» **Try it**
Please return every line of the records that contains the word "orange".
:: Task material
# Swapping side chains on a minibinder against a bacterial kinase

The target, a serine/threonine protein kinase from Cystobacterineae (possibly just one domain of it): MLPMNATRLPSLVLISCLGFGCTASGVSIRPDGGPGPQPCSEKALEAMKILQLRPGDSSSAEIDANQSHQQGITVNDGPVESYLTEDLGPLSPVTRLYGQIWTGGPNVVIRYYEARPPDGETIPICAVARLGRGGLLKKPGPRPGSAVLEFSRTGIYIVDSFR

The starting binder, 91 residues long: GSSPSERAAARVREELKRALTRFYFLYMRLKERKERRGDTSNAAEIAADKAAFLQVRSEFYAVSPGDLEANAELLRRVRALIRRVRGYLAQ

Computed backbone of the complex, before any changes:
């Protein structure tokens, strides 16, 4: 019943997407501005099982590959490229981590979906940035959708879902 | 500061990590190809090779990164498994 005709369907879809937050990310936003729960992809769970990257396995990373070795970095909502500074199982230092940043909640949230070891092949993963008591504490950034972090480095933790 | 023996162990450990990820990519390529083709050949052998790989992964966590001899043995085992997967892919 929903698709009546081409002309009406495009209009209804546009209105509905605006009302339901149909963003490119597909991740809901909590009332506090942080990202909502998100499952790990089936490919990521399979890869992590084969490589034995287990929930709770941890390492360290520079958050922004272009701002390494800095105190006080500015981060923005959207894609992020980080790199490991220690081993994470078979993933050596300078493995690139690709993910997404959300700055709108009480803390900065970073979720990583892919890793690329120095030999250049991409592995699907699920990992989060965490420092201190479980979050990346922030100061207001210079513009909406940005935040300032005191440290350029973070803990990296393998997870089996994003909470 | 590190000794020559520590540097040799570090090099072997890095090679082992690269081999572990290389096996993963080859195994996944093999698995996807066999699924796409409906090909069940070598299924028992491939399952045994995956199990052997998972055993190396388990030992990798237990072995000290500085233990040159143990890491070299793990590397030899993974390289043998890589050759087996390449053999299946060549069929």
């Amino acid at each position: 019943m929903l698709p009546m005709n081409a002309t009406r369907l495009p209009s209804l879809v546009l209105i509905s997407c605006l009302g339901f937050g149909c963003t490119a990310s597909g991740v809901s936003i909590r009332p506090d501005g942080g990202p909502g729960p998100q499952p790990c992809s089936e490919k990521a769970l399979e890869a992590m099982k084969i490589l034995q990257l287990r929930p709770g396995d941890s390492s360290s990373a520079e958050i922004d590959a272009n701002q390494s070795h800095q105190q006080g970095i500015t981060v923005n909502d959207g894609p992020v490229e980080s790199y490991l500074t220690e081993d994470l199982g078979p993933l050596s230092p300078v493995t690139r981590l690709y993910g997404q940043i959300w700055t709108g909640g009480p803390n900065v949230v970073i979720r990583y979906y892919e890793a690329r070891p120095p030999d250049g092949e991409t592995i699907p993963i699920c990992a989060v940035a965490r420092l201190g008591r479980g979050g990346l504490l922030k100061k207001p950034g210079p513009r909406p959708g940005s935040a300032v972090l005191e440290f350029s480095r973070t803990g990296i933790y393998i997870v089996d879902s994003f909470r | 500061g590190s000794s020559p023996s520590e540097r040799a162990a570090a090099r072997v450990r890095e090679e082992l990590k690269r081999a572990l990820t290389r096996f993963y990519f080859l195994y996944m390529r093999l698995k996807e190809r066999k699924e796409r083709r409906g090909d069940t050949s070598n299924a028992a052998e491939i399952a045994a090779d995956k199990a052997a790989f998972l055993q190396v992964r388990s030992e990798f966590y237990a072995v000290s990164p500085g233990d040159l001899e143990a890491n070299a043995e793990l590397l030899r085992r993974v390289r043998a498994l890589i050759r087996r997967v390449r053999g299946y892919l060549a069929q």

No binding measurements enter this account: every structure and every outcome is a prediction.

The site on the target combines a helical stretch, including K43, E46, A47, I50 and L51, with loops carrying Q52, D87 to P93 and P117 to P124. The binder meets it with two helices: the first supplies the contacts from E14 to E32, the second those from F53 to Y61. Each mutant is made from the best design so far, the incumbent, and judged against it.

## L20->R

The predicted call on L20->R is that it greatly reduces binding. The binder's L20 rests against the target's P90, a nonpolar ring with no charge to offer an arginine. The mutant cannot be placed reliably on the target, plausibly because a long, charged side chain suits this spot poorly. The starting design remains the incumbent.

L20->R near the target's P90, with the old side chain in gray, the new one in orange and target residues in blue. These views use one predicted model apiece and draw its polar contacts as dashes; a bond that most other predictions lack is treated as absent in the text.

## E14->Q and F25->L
::::
:: Task material
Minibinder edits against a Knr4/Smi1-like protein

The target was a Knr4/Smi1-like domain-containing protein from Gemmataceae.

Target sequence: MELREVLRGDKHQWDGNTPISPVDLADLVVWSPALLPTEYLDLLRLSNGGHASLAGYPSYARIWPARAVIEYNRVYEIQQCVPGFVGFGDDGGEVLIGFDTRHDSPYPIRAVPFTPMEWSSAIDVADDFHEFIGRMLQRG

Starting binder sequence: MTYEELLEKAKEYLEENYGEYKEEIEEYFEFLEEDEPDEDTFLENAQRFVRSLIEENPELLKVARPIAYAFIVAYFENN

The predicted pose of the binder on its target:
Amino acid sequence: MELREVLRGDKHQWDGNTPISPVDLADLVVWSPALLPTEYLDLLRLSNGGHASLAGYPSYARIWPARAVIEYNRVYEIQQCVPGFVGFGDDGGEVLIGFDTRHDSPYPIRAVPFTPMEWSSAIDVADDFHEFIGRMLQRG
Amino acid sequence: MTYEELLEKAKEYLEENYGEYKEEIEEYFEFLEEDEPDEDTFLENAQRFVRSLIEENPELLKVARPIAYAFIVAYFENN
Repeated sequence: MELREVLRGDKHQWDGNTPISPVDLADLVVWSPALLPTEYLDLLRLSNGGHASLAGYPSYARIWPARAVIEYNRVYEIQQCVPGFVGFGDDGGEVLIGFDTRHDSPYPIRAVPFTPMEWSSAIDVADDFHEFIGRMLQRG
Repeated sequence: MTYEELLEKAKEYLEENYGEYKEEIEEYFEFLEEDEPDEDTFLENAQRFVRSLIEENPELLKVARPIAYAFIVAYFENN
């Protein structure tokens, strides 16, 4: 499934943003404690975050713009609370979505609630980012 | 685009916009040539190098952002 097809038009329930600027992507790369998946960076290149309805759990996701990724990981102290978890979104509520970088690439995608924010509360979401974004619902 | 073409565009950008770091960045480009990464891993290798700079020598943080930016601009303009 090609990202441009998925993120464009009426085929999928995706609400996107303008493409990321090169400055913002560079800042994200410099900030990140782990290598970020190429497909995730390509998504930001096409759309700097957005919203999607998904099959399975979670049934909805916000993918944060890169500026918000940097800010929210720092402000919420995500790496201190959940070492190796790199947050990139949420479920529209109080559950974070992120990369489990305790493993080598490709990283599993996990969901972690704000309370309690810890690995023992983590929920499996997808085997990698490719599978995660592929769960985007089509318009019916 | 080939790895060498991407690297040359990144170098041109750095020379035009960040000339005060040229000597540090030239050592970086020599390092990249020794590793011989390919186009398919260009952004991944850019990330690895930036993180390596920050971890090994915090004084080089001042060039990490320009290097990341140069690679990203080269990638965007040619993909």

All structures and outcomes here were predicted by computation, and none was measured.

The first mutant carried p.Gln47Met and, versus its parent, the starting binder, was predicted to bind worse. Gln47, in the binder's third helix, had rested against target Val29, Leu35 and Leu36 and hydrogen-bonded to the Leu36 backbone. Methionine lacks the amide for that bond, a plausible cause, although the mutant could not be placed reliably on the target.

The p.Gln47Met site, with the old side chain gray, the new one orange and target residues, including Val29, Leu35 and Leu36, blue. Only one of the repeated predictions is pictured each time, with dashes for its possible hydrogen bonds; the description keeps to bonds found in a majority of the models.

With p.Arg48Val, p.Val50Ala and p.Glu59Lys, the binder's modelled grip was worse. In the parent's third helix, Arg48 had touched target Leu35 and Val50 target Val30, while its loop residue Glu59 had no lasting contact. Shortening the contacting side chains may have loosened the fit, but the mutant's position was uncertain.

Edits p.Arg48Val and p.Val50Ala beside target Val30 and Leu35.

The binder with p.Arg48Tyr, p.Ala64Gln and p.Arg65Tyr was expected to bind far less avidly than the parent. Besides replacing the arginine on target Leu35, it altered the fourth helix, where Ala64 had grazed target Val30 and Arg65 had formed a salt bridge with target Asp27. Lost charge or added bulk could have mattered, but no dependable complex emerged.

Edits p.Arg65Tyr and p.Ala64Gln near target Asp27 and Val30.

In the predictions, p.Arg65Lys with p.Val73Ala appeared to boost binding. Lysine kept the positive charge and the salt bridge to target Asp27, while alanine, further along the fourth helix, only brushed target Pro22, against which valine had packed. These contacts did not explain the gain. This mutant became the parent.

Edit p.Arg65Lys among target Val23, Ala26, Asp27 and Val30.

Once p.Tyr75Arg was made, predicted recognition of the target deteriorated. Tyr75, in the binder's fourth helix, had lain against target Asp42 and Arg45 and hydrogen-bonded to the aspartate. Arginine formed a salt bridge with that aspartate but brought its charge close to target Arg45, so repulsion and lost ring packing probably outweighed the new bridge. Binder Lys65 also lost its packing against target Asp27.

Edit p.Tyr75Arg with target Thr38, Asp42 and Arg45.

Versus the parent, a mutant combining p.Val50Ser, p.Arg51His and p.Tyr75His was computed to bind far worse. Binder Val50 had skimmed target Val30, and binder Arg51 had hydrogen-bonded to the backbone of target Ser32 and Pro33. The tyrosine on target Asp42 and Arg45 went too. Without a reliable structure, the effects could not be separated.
::::
» **Written response**
L20->R near the target's P90, with the old side chain in gray, the new one in orange and target residues in blue. These views use one predicted model apiece and draw its polar contacts as dashes; a bond that most other predictions lack is treated as absent in the text.
The p.Gln47Met site, with the old side chain gray, the new one orange and target residues, including Val29, Leu35 and Leu36, blue. Only one of the repeated predictions is pictured each time, with dashes for its possible hydrogen bonds; the description keeps to bonds found in a majority of the models.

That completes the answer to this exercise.